*** Material for this exercise ***
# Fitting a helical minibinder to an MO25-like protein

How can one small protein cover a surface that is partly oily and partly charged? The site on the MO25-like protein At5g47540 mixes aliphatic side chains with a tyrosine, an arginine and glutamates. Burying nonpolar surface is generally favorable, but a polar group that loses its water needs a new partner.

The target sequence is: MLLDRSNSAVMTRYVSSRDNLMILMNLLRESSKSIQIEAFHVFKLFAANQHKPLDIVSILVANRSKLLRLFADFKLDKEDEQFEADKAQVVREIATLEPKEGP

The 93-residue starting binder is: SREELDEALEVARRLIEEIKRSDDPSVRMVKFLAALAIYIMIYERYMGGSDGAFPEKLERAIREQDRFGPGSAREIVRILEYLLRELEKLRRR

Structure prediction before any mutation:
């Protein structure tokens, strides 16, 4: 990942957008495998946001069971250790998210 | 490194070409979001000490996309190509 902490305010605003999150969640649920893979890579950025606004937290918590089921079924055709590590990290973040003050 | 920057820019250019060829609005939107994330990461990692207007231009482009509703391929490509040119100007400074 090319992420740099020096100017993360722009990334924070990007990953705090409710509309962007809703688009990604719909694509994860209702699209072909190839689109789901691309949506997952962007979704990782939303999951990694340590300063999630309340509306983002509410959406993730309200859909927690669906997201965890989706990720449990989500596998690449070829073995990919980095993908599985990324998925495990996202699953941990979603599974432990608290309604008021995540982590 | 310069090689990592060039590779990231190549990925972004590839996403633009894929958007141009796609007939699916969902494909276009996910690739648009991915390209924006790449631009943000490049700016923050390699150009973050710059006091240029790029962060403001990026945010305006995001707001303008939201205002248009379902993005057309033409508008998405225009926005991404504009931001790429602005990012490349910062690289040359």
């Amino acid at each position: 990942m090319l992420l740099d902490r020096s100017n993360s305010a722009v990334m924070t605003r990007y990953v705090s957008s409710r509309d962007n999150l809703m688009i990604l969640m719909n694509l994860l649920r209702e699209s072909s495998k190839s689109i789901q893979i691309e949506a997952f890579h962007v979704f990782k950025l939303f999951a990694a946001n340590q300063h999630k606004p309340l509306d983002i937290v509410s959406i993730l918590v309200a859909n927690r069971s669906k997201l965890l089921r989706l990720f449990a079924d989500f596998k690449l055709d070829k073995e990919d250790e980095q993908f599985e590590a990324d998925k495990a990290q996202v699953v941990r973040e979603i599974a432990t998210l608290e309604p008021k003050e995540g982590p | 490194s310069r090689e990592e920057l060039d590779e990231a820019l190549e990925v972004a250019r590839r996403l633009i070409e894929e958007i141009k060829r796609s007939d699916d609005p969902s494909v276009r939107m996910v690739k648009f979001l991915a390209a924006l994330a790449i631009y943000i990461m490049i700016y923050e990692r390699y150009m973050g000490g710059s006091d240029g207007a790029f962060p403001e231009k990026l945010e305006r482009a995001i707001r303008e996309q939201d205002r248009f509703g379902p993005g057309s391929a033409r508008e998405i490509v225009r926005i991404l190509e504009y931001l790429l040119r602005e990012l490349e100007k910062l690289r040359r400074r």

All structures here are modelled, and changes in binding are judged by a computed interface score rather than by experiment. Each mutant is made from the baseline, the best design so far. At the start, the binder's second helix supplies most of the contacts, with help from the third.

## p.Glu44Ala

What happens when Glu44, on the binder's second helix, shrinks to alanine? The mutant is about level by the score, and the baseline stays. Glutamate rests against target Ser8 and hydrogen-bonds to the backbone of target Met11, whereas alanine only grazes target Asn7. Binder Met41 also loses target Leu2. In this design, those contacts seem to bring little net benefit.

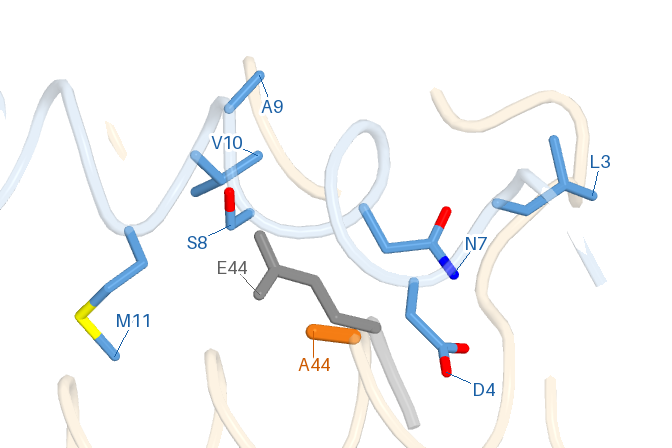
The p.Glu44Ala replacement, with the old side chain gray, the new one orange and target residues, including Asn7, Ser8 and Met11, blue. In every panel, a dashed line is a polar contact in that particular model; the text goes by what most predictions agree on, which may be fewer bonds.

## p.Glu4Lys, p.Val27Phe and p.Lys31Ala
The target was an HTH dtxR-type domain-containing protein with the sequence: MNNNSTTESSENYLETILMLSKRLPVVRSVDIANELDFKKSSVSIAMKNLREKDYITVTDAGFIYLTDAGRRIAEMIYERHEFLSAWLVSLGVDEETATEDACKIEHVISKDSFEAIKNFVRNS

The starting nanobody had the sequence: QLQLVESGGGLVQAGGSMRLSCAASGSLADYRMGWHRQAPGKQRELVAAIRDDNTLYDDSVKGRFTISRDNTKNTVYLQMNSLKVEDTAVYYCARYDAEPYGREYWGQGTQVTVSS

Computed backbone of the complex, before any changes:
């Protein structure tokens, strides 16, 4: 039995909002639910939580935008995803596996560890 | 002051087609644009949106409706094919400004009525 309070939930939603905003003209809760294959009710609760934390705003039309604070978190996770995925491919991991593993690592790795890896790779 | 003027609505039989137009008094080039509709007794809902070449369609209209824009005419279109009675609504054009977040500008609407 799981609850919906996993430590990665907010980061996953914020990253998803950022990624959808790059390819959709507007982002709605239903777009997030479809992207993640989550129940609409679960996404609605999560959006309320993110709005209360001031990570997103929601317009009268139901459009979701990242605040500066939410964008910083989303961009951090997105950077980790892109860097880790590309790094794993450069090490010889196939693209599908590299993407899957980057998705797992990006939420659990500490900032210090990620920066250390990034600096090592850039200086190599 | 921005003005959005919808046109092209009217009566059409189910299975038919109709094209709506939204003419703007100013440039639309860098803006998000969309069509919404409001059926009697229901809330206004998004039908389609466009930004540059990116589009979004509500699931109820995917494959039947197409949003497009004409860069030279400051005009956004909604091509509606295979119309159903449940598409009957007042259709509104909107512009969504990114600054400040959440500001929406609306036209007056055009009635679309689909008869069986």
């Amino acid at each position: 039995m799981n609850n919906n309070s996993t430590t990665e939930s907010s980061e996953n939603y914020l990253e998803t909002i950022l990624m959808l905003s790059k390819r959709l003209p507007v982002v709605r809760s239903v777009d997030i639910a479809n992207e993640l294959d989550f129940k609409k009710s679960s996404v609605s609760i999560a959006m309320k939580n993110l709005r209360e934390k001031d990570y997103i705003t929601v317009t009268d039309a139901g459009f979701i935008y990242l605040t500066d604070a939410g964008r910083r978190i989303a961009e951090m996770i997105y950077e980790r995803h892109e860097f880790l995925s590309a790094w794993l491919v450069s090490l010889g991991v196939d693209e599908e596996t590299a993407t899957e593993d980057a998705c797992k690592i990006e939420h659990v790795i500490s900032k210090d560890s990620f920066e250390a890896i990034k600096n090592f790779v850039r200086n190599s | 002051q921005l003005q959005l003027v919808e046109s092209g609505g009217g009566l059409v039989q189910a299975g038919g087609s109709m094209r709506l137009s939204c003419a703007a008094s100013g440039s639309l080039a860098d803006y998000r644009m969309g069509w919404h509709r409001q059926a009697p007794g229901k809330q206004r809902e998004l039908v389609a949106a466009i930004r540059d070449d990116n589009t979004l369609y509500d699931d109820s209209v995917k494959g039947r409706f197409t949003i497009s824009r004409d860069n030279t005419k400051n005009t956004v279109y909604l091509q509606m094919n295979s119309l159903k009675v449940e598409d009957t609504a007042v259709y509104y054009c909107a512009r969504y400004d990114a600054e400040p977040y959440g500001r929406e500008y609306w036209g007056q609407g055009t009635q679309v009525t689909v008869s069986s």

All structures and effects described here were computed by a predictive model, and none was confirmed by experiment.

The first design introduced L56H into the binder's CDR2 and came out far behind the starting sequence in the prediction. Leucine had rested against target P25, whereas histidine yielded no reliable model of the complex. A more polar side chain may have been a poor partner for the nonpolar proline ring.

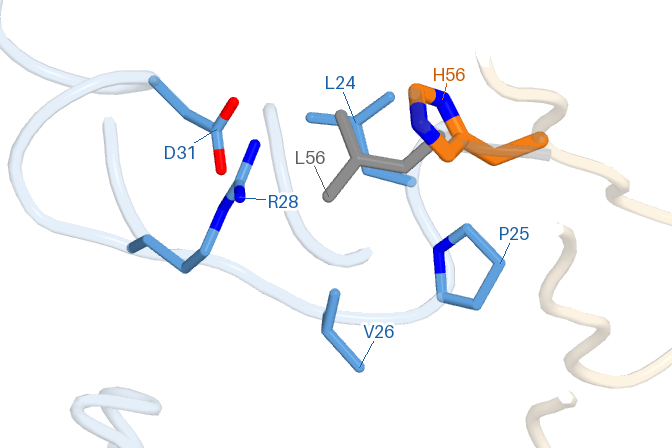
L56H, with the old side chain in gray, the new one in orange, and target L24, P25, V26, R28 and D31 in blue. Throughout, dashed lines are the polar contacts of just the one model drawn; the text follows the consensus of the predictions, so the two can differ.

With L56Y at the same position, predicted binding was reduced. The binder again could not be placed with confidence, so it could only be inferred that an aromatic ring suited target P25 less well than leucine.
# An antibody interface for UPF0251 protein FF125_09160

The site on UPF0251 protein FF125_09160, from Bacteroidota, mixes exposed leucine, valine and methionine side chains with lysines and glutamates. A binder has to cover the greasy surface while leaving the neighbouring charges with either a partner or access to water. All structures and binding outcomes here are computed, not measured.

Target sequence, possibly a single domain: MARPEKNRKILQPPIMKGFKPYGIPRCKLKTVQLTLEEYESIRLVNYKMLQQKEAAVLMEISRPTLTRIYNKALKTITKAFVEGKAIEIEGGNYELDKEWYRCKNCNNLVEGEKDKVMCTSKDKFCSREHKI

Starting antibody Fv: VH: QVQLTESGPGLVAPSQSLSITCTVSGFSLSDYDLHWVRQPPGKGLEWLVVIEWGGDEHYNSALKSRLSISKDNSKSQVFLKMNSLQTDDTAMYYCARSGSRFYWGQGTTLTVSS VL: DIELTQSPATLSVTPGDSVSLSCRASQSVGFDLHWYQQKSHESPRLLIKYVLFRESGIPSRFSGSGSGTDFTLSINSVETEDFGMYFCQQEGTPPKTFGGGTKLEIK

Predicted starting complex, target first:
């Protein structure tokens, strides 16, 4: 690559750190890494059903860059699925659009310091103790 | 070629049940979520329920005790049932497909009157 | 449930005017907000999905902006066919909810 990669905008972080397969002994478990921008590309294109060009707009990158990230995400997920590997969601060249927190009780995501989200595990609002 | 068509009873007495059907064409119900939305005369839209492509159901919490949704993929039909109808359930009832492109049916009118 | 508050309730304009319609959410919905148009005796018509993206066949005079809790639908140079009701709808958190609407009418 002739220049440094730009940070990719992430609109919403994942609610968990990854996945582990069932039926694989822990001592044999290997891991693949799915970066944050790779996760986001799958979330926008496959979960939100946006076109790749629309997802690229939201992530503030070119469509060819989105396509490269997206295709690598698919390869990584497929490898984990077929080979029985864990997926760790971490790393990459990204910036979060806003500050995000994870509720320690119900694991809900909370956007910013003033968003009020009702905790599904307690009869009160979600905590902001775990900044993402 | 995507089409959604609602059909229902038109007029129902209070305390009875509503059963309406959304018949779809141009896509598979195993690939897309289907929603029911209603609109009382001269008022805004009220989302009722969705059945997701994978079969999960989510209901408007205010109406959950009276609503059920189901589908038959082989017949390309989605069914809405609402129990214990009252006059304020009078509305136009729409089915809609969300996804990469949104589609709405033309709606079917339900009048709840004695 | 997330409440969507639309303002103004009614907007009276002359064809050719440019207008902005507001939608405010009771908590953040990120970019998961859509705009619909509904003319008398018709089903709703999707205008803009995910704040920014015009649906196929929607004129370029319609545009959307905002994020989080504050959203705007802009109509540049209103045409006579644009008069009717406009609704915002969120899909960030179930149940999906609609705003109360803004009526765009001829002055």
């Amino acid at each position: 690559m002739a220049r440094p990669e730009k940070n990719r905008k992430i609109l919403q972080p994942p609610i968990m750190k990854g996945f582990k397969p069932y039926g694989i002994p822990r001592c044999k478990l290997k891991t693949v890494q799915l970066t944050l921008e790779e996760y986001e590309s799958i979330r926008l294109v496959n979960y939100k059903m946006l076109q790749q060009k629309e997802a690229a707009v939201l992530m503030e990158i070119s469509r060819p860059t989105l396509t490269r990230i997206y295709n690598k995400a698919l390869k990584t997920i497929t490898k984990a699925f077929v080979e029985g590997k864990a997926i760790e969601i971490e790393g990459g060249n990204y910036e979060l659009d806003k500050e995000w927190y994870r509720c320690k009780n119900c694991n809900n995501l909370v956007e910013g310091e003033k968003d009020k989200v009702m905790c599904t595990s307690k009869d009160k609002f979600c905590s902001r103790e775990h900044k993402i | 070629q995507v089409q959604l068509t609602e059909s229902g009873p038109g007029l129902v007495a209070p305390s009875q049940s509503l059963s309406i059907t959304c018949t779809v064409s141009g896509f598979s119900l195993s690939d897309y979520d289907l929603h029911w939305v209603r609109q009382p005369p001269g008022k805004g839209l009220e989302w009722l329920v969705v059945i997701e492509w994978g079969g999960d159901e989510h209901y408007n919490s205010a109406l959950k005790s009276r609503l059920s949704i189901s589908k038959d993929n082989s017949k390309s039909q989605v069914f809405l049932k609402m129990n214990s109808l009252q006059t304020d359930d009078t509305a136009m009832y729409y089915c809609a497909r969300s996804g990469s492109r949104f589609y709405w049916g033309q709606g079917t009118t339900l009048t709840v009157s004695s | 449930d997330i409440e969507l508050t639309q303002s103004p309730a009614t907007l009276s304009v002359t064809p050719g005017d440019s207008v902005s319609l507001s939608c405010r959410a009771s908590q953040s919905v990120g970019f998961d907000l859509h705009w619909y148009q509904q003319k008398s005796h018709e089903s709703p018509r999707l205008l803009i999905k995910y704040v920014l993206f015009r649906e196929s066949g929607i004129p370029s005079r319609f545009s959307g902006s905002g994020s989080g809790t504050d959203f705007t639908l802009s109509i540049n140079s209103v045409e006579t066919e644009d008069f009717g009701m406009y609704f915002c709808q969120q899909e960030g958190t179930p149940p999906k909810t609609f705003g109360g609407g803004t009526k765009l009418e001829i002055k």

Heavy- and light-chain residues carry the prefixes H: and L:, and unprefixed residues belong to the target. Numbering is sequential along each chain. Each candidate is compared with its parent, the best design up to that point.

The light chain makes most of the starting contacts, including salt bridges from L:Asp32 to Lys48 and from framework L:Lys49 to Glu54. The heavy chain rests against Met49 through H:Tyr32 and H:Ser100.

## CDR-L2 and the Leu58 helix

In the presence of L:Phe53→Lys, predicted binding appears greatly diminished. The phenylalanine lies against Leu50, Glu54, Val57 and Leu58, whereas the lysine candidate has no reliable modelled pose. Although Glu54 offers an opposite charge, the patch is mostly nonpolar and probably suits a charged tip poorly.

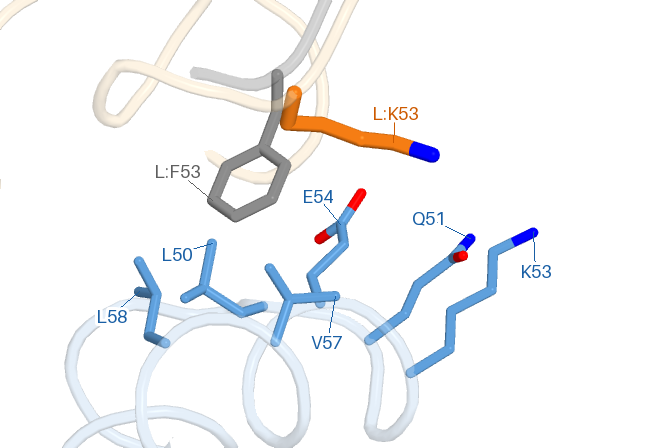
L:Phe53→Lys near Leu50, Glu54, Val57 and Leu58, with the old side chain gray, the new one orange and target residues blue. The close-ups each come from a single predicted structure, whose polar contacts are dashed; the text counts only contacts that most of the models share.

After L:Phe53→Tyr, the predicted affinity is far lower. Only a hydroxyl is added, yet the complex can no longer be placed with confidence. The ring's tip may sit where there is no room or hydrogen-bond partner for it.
*** End of Material for this exercise ***
What you should do
Write down again, exactly as given, only the lines above that fall from the line with "The target was" to the line with "The starting nanobody", inclusive.

Expected output
The target was an HTH dtxR-type domain-containing protein with the sequence: MNNNSTTESSENYLETILMLSKRLPVVRSVDIANELDFKKSSVSIAMKNLREKDYITVTDAGFIYLTDAGRRIAEMIYERHEFLSAWLVSLGVDEETATEDACKIEHVISKDSFEAIKNFVRNS

The starting nanobody had the sequence: QLQLVESGGGLVQAGGSMRLSCAASGSLADYRMGWHRQAPGKQRELVAAIRDDNTLYDDSVKGRFTISRDNTKNTVYLQMNSLKVEDTAVYYCARYDAEPYGREYWGQGTQVTVSS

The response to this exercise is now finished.